The American Cancer Society conducted a study of more than one million adults and found that the magic number for sleeping was seven hours. The group of people who slept shorter amounts and those who slept longer than eight hours had an average mortality risk that was greater, but the risk was higher for longer sleepers. Dr. Timothy Morgenthaler, from the Mayo Clinic, agrees: Studies among adults also show that getting less or much more than seven hours of sleep a night is associated with a higher mortality rate.

PsychCentral is a little more generous, saying that: For most adults, 7 to 8 hours a night appears to be the best amount of sleep, although some people may need as few as 5 hours or as many as 10 hours of sleep each day. I found it interesting that although this article had some great information on sleep deprivation, it had very little to say about getting too much sleep.

The Center for Disease Control did a study and here's what they found:
Too much sleep was defined as 10 hours or more per night, and optimal sleep duration was in the range of 7-9 hours.
•Nearly one-third of respondents—31.1%—reported sleeping 6 hours or fewer per night. The majority of respondents, 64.8%, reported sleeping in the optimal range of 7-9 hours.
•Slightly more than 4% of adults reported sleeping 10 or more hours per night.
•Both short sleep and long sleep were associated with greater risks of coronary heart disease and stroke.
•Short sleep and long sleep were also associated with elevated risk of diabetes and obesity.
•Both short and long sleepers were significantly more likely to report frequent mental distress, defined by researchers as an experience of poor mental health on 14 or more of the previous 30 days.
•Long sleepers had even higher risks of coronary heart disease, stroke and diabetes than short sleepers did.

Fascinating stuff, to be sure, but it didn't really help me with my sleeping issue, so I kept surfing until I found an article wherein The National Health Institute had this to say: The quantity of sleep you get is important, sure, but it's the quality of your sleep that you really have to pay attention to. Some people sleep eight or nine hours a night but don’t feel well rested when they wake up because the quality of their sleep is poor.

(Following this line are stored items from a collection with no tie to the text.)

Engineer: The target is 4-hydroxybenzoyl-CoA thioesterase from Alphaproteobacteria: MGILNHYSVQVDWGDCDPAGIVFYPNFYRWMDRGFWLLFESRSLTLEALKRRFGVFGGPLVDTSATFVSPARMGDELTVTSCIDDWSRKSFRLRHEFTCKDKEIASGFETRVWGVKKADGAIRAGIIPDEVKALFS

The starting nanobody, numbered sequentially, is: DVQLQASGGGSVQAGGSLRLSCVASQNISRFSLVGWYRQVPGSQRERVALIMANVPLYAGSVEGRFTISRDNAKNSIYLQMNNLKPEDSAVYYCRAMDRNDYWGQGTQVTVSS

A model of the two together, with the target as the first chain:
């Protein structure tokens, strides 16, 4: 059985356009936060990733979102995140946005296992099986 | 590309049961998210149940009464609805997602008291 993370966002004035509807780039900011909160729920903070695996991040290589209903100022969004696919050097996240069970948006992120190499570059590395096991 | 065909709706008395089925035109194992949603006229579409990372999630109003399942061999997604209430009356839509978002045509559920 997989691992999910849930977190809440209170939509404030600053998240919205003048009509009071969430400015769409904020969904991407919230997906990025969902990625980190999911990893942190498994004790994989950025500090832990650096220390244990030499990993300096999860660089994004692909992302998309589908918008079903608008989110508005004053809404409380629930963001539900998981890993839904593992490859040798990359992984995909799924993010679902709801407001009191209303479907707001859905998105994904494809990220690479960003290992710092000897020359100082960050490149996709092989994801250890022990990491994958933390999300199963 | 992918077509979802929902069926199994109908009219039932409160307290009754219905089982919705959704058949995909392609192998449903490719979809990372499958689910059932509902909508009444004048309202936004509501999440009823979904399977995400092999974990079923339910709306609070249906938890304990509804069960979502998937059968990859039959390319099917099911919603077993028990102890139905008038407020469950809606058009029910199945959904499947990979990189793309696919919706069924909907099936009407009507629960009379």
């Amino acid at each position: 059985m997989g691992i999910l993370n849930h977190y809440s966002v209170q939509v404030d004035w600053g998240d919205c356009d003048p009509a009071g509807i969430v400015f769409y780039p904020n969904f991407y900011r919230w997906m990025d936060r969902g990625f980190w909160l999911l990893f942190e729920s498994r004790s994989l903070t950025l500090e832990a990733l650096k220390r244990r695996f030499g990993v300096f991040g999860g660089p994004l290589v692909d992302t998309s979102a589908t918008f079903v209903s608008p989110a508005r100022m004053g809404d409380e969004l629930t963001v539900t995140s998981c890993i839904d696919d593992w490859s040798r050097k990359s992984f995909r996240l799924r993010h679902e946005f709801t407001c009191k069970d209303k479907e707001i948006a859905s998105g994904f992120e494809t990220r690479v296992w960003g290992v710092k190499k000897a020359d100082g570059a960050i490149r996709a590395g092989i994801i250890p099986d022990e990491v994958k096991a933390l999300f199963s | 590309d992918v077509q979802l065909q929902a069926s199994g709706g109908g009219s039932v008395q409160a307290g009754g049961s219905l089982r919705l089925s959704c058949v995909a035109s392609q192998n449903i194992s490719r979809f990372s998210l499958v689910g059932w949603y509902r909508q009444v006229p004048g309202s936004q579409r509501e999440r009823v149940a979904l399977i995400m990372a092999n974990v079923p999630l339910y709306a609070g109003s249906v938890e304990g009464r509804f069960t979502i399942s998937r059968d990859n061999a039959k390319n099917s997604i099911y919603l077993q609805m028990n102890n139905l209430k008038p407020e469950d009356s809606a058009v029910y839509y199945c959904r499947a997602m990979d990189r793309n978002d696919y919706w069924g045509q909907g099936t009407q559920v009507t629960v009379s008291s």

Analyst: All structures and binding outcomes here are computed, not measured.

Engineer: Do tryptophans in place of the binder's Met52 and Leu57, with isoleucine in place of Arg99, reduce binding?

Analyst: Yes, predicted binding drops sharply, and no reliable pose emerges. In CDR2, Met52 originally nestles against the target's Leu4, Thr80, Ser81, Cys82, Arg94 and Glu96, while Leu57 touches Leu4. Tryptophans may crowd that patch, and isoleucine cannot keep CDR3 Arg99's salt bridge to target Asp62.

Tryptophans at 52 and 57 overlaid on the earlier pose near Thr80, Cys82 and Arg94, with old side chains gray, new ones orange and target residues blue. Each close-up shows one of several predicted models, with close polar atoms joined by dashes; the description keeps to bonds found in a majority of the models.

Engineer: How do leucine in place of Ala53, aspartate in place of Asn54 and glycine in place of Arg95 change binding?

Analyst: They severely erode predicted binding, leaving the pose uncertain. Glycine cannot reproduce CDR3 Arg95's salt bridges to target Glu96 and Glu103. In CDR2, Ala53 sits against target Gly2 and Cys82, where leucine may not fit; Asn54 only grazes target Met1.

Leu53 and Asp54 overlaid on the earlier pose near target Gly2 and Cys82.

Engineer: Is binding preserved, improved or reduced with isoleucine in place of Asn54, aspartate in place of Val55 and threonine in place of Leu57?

And there we have it. Obviously I'm not getting too much sleep, although I might not be getting quite enough. But it's the quality of my sleep that's an issue these days. It's allergy season. My husband has allergies. And he snores like a steam engine. Even though his snoring doesn't wake me up, I have to wonder if I'm getting the best quality of sleep. And it doesn't help that these days if he needs to get up in the night (which, because of the medication he's on he frequently does) he has to wake me up to help him back into bed (because he's just had his hip replaced and can't bend properly yet).


Wasn't it Nietzsche who said That which does not kill us makes us stronger? Or maybe it was Conan the Barbarian. Whatever. All I know is, if it's true then by the time my husband is fully recovered I should be freaking superwoman!

So . . . how much sleep did you get last night?